The Life of a CRS Man

Patrick Oberst is the representative for Catholic Relief Services in the arid and impoverished African town of Abéché, Chad.

It’s a harsh assignment, CRS information officer Lane Hartill reports in this article posted at The Huffington Post:

Abéché is a town as dry and brown as burnt pie crust, its mud houses constantly blasted by a hair dryer-hot wind. During winter, it cools down to the mid 80s.

But it’s the peak of the hot season now. And 122 degrees — the temperature of glue guns and a good cup of hot chocolate — is common. Patrick, a 30-year-old Nebraskan and CRS’ lone American based here, grew up on sweet corn and Omaha Steaks and Husker football. Lincoln, he says, never got this hot. No place he’s ever been got this hot.

“Go to your oven and turn it on to, say, 350 degrees,” he says. “When the oven reaches that temperature, go open it while your face is really close. The blast furnace that you feel is pretty close to what 122 degrees feels like. Only it does not dissipate.”

CRS’ international workers are usually based in capitals. A strong cappuccino, Wolf Blitzer, and an imported bottle of Chanel No. 5 are never far away. Even the cities that ring with danger —Islamabad, Kabul, Beirut — have pockets of luxury. When your sanity is threatened by stress, you can lie down for a deep tissue back massage, the kids can sip Shirley Temples, and there’s always someone with that familiar, granular American accent. Not here. Not in this dust-blasted wasteland on the far edge of nowhere.

Despite the numerous hardships Hartill recounts in his article, including rampant theft and violence and, perhaps most dangerous of all, the driving techniques of locals, Oberst says it’s worth it in order to help provide aid to refugees from Darfur who live in camps near Abéché.

But for now, this is his life. And he can stomach it. He believes in the work he’s doing, albeit behind the scenes. The heat, the monotony, the culture; none of that bothers him. What does is trying to describe his life to people who have no point of reference about Africa. Soldiers returning from Iraq, he says, go through the same thing. You don’t know what it’s like, he says, and you’ll never understand Abéché unless you’ve lived it.

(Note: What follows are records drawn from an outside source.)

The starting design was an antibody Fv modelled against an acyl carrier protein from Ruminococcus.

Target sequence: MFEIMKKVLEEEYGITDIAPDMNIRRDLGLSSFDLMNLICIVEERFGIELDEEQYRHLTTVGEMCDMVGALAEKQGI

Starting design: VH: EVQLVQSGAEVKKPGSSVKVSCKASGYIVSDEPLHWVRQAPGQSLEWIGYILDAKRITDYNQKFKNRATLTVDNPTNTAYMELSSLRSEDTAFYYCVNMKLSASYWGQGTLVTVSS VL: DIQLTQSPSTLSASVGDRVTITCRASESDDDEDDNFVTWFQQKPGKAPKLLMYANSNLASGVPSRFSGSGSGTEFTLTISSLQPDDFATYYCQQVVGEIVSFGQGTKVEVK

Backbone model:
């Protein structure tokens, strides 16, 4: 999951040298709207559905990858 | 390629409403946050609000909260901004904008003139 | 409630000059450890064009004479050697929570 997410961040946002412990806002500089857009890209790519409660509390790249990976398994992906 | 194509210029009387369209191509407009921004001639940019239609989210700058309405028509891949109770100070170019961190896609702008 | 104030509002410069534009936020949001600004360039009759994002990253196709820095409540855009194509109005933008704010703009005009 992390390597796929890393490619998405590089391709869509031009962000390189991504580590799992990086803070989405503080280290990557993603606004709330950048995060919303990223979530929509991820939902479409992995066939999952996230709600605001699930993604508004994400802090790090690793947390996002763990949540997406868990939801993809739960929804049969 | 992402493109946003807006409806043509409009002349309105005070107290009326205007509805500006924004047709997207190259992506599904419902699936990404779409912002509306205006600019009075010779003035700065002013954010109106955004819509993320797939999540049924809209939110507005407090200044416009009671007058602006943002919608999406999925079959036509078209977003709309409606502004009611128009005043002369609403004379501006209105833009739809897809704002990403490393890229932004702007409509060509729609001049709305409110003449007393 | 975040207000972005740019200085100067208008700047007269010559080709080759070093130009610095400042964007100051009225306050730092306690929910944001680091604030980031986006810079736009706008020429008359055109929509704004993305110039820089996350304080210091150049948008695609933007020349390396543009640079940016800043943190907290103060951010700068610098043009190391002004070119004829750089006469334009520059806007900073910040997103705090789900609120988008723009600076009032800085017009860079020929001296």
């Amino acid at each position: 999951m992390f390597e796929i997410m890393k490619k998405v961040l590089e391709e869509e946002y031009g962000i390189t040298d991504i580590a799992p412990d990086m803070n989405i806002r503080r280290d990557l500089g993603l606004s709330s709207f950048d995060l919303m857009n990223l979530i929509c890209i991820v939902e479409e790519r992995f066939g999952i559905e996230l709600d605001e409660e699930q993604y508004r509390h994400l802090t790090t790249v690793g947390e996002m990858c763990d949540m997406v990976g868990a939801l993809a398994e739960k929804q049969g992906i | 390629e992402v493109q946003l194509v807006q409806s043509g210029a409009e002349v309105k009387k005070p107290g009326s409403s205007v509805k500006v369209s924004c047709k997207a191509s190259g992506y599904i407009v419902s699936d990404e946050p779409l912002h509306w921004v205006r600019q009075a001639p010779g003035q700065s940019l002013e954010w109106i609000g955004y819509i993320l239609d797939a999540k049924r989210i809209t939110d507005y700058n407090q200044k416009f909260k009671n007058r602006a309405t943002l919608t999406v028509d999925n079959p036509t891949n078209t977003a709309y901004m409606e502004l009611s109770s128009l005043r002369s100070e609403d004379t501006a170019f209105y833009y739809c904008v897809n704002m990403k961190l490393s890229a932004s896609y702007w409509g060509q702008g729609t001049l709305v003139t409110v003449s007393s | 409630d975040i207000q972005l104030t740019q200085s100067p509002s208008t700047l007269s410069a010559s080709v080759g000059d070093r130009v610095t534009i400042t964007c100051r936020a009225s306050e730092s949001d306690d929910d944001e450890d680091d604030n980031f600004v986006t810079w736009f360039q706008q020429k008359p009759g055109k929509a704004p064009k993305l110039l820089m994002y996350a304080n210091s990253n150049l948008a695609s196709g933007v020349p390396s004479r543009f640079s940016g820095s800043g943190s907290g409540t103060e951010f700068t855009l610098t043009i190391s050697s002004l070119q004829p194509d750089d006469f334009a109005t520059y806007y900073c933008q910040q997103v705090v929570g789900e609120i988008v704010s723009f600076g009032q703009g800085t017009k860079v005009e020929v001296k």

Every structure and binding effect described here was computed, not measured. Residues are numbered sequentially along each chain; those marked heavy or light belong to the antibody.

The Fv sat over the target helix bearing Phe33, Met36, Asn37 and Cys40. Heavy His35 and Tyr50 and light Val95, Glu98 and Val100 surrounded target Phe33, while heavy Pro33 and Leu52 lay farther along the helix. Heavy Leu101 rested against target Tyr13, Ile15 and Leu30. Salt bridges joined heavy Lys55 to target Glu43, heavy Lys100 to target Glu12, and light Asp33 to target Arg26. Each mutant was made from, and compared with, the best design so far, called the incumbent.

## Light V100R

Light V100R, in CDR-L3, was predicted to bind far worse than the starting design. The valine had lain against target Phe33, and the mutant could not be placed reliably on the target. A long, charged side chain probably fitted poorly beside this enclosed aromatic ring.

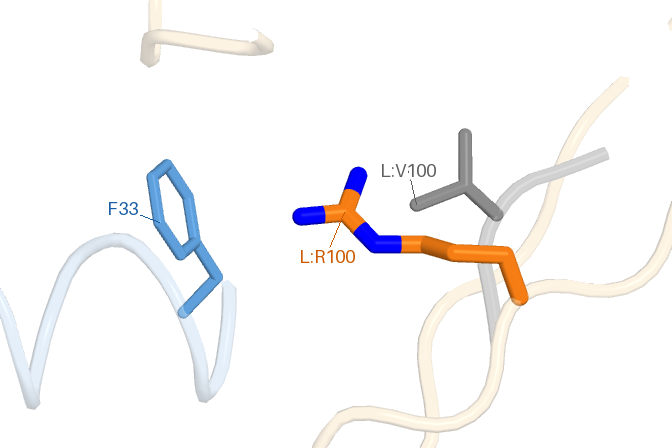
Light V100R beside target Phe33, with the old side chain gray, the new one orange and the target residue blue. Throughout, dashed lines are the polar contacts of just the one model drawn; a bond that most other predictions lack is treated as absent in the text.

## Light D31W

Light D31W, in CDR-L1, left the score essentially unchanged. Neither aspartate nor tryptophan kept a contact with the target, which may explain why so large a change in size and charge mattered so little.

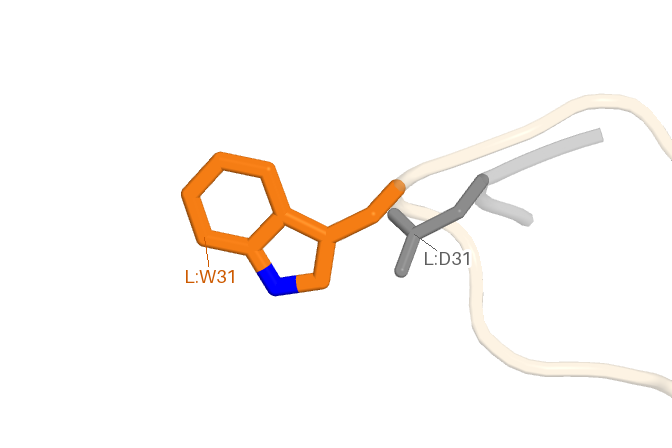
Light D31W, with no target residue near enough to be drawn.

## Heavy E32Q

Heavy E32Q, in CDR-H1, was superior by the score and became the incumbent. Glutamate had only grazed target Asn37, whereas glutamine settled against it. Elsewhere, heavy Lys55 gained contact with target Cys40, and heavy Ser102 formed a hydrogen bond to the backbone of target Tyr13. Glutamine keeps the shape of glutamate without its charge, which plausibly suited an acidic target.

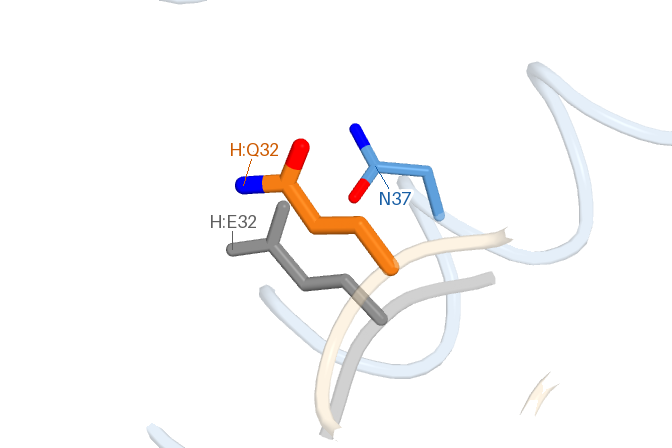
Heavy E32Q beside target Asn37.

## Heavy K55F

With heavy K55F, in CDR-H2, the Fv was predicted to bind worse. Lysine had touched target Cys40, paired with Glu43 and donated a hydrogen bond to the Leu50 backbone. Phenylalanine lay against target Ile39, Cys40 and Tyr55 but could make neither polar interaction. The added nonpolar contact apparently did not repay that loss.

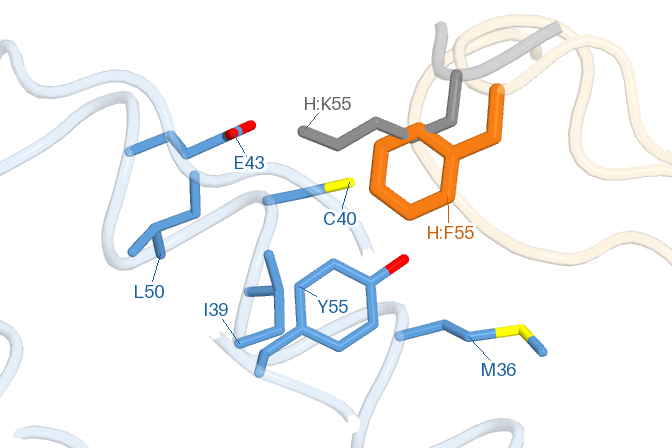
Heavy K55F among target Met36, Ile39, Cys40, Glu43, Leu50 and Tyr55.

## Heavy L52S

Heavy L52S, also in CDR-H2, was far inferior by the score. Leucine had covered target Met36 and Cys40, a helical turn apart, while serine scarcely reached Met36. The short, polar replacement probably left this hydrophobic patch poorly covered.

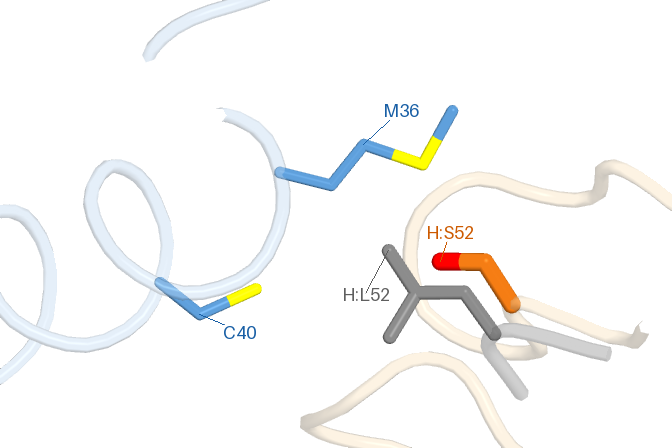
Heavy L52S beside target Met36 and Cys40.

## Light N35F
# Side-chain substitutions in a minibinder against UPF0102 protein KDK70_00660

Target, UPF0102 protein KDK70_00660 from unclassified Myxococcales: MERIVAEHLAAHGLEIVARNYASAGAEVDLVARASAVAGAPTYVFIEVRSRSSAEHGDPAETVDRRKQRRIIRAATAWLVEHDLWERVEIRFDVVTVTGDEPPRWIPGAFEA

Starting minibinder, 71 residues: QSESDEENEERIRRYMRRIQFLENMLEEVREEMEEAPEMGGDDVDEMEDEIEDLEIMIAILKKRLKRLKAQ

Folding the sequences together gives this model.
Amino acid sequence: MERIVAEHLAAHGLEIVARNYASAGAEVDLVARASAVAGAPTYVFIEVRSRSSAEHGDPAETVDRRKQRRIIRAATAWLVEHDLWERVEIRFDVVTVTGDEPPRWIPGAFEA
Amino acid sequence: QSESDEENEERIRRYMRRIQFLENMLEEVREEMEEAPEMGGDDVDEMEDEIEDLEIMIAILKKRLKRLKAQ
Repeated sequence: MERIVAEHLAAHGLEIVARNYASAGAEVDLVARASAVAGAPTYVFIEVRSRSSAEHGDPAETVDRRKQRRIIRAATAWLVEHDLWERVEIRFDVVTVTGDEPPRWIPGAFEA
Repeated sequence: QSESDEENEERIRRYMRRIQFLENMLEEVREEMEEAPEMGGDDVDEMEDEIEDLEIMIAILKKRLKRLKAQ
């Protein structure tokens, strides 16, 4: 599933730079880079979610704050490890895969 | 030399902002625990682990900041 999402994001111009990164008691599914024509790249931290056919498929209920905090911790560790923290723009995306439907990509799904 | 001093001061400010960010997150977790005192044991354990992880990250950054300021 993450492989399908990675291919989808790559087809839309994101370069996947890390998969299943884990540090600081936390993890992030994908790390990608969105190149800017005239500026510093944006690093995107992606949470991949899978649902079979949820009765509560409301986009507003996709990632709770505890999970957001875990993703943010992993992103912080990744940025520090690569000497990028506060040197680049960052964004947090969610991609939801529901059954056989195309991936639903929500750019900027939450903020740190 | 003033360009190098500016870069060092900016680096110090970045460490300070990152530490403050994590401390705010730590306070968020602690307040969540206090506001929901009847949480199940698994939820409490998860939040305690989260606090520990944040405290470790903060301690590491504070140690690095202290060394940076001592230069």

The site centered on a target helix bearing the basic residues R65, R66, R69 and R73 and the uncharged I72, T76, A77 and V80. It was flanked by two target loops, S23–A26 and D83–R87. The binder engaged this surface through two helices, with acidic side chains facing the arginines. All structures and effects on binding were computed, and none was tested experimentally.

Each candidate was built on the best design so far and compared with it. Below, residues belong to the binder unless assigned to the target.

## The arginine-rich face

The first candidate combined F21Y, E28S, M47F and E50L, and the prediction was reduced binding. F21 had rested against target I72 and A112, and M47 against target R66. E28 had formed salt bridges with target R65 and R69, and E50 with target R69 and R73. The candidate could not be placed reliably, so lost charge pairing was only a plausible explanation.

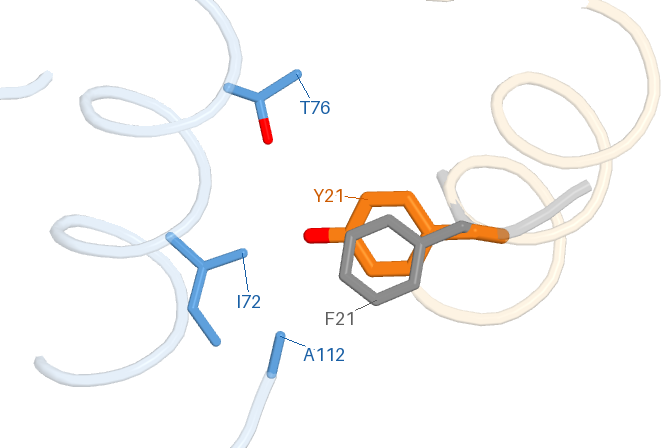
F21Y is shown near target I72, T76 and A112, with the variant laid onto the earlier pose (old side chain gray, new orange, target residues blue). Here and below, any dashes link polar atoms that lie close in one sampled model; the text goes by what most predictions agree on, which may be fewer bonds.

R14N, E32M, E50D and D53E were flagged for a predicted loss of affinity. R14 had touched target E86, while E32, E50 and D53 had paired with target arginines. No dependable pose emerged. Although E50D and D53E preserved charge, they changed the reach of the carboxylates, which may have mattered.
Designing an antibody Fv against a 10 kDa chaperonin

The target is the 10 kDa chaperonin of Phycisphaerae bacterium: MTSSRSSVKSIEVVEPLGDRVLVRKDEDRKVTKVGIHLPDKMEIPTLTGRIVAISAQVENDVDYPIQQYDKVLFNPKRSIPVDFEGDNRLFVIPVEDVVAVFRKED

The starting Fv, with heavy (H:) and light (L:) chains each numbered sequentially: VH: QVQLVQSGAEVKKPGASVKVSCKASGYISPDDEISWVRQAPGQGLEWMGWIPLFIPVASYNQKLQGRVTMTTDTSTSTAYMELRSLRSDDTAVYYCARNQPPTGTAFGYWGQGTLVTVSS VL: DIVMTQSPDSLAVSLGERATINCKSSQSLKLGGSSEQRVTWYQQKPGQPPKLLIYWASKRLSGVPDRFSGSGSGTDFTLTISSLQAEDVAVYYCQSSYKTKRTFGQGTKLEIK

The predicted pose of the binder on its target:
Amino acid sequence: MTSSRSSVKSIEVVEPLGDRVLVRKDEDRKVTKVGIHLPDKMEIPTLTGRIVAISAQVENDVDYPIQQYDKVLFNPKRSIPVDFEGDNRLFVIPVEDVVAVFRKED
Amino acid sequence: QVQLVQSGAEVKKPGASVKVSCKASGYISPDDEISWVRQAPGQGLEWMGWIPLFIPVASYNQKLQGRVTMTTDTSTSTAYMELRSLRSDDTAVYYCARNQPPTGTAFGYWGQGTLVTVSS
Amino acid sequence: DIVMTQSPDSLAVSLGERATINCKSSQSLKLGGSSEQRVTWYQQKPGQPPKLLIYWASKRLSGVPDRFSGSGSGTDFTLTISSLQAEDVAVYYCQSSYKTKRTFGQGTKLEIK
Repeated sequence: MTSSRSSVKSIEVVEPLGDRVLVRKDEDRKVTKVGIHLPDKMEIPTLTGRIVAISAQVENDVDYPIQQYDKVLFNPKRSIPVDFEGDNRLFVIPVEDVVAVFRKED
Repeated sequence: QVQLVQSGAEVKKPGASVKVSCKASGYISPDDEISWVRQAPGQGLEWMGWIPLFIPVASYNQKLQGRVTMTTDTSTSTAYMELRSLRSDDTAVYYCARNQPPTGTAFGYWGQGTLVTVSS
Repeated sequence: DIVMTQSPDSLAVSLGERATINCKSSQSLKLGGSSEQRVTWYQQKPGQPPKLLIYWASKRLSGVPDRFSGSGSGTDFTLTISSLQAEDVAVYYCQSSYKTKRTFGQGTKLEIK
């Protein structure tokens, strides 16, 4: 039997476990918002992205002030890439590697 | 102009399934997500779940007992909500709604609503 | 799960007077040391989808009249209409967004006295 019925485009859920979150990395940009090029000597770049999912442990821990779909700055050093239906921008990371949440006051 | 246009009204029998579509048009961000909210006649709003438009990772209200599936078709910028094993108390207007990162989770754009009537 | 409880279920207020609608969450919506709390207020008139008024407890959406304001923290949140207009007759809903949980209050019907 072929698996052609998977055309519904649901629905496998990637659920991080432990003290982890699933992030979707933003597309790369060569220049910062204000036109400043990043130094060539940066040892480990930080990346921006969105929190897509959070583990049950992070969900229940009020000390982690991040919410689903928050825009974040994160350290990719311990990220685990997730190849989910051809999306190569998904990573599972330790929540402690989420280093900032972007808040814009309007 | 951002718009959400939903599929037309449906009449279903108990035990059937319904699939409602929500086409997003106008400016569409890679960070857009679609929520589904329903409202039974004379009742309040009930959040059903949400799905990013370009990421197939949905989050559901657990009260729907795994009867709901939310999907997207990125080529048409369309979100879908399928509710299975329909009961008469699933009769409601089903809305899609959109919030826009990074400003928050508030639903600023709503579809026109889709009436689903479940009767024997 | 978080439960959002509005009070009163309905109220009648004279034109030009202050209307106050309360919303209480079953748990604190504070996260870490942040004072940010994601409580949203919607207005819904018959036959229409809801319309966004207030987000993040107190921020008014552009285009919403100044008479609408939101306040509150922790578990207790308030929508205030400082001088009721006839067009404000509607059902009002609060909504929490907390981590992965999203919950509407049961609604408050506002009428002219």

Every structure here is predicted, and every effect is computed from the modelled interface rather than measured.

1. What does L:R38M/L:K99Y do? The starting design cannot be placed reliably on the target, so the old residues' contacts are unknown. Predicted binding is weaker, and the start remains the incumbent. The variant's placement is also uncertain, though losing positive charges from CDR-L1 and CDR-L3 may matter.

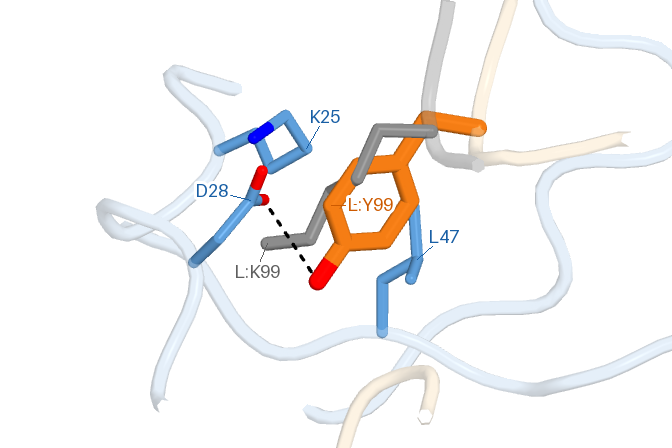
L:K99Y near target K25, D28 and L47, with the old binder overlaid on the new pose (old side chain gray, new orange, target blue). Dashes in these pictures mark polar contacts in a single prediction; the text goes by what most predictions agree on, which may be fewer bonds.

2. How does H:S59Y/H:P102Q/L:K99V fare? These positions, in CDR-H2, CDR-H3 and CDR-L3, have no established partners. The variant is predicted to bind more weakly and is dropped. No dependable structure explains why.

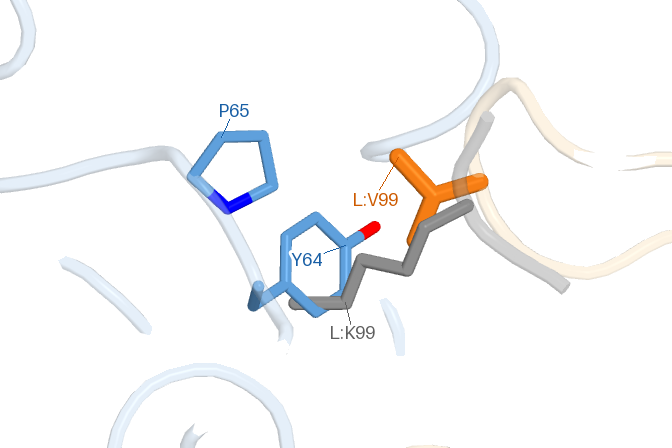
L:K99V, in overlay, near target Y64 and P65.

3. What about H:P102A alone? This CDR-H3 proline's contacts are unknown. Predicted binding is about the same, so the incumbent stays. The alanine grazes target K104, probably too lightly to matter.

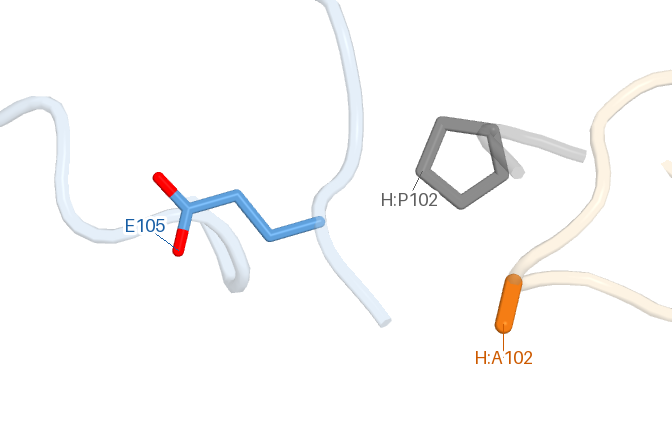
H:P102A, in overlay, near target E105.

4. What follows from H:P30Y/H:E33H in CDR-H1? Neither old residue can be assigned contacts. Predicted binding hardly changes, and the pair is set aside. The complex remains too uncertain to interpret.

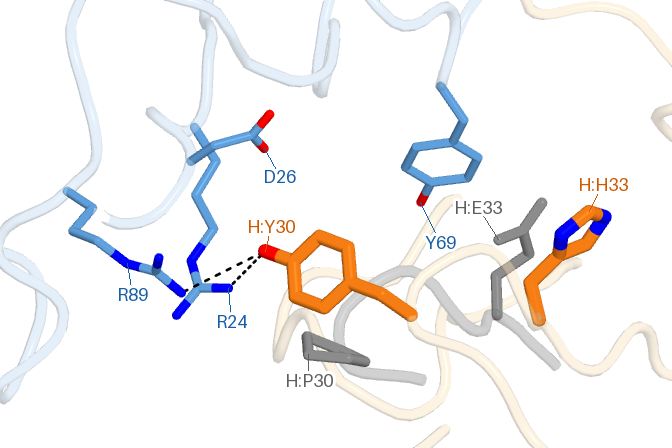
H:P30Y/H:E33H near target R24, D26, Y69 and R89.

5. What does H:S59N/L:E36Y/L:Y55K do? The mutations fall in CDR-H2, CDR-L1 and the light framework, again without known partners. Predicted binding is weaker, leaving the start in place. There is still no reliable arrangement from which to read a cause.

“The isolation aspect arises when I try and relate my experiences to people stateside,” he says. “They ask how Africa was, and I am like, ‘Well, do you have a few hours?’ Their eyes glaze over quickly. So I boil it down: It’s Africa, the roads suck, and it’s hot. I know this is lame and stereotypical, but it is too fatiguing to try and describe and nuance the experience here.”